Слово «чтения», отметила Джульет, Ада произнесла так, как это могла бы сделать Розалинда Рассел, выделив его среди окружающих слов, понизив голос.

— Очень похожи на творческие вечера, которые, бывало, организовывала мама, — продолжала Ада. — Я, безусловно, нахожу их восхитительными.

— По-моему, я не была ни на одном, — призналась Джульет. — Хочу сказать, что еще не была.

— О, тогда вам нужно обязательно сходить вместе со мной, — тут же предложила Ада. — Я собираюсь посетить один из таких вечеров в среду. Мой друг Мэтью Маклорин (он возит меня на такие вечера в Олбани) увидел в Интернете, что в клубе «Пепельница Клеопатры», это в Гринвич-Виллидж, состоится очень интересный вечер. Хотя окажется ли он таковым в действительности, гарантировать не могу. Мне просто очень нравятся стихи Мэтта, порой длинноватые, а зачастую еще и довольно злые. Но относится он к поэзии вполне серьезно… Как бы там ни было, у меня есть адрес этой «Пепельницы», и я собираюсь прочитать там несколько стихотворений. Это вечер эротической поэзии. Да, кстати о Мэтью. Именно его дочь — то ли Нина, то ли Джина, — так вот именно она обнаружила рукопись.

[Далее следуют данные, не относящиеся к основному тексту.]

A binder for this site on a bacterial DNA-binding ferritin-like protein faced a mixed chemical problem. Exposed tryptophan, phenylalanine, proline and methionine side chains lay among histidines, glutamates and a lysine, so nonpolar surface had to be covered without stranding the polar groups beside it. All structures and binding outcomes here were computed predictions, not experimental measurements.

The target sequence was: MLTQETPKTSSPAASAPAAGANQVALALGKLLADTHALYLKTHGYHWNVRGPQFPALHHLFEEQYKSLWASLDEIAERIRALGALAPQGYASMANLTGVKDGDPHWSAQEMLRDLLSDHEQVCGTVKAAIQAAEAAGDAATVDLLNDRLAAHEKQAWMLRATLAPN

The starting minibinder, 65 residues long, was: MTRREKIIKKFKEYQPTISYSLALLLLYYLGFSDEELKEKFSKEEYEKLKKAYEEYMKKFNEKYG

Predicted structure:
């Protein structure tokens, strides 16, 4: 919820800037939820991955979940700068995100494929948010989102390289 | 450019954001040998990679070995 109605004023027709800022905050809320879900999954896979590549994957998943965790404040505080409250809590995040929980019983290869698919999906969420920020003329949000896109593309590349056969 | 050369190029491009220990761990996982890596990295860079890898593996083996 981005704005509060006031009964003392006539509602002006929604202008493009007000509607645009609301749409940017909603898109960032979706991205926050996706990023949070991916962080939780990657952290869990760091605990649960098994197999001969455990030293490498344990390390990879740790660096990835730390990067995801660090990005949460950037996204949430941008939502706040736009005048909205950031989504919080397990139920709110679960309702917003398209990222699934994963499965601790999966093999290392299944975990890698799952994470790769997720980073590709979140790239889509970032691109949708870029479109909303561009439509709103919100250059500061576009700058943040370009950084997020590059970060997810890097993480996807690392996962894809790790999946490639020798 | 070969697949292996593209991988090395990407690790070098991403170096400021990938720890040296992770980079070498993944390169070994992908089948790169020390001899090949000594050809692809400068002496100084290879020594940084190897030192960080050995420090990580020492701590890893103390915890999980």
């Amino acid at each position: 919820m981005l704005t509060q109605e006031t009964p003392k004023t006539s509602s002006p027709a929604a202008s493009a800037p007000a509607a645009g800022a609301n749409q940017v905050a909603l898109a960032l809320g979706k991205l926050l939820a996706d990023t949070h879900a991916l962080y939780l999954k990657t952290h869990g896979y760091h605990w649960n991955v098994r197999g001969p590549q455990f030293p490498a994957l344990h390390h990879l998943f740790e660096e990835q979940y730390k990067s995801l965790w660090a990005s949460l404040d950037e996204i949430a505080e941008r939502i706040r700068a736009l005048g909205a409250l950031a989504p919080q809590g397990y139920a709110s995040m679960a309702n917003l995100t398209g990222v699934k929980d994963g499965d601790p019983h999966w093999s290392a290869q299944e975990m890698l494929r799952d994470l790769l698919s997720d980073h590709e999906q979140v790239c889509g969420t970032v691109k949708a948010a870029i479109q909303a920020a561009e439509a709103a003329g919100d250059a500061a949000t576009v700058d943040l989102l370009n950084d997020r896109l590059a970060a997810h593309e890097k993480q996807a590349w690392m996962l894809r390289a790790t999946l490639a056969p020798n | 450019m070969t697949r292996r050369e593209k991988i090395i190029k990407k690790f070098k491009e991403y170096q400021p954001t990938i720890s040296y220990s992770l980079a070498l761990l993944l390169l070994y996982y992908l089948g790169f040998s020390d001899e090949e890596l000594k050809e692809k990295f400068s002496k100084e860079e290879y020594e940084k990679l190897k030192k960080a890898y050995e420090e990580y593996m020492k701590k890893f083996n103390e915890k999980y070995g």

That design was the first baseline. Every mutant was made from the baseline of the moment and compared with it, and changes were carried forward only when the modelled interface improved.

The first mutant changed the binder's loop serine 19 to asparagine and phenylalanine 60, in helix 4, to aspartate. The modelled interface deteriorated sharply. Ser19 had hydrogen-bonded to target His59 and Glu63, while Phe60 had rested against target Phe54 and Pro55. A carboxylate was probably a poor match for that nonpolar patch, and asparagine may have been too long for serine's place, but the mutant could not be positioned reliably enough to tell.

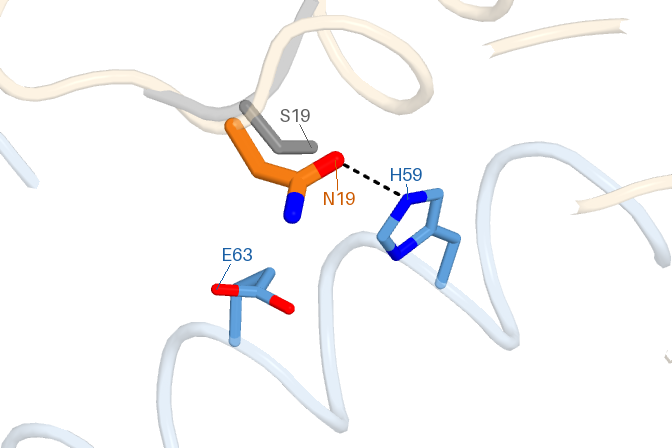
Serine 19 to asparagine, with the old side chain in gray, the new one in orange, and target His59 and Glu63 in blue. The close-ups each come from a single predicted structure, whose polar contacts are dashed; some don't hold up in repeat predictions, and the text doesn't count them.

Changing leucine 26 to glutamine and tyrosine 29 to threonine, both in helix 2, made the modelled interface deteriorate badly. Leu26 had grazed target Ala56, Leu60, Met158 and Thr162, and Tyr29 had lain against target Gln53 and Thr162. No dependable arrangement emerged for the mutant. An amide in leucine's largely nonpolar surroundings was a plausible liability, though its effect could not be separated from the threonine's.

Гостья поставила свою тарелку, словно давая знак, что пора перейти к делу, и Джульет задула огонь под чайником.

— Вообще-то мне кажется забавным то, как я напала на эту рукопись, — заговорила снова Ада глубоким голосом с той самой театральной интонацией, которая характерна как для англичан, так и для американцев и которая продолжала так удивлять Джульет. — По-моему, я не писала вам в своих письмах: дочь Мэтью, малышка четырех лет, вы только представьте себе, нашла ее, когда возилась у меня под кроватью. Должна пояснить, что моя кровать — нечто совершенно выдающееся. — Миссис Кэффри подняла бровь и сделала паузу, чтобы сделать глоток остывшего чая. — Мой второй муж, Оливер, купил ее на аукционе в 1952 году. Оливер обожал аукционы. Ничто не приносило ему такого удовольствия, как проехать пару сотен миль ради того, чтобы взглянуть на чей-нибудь хлам.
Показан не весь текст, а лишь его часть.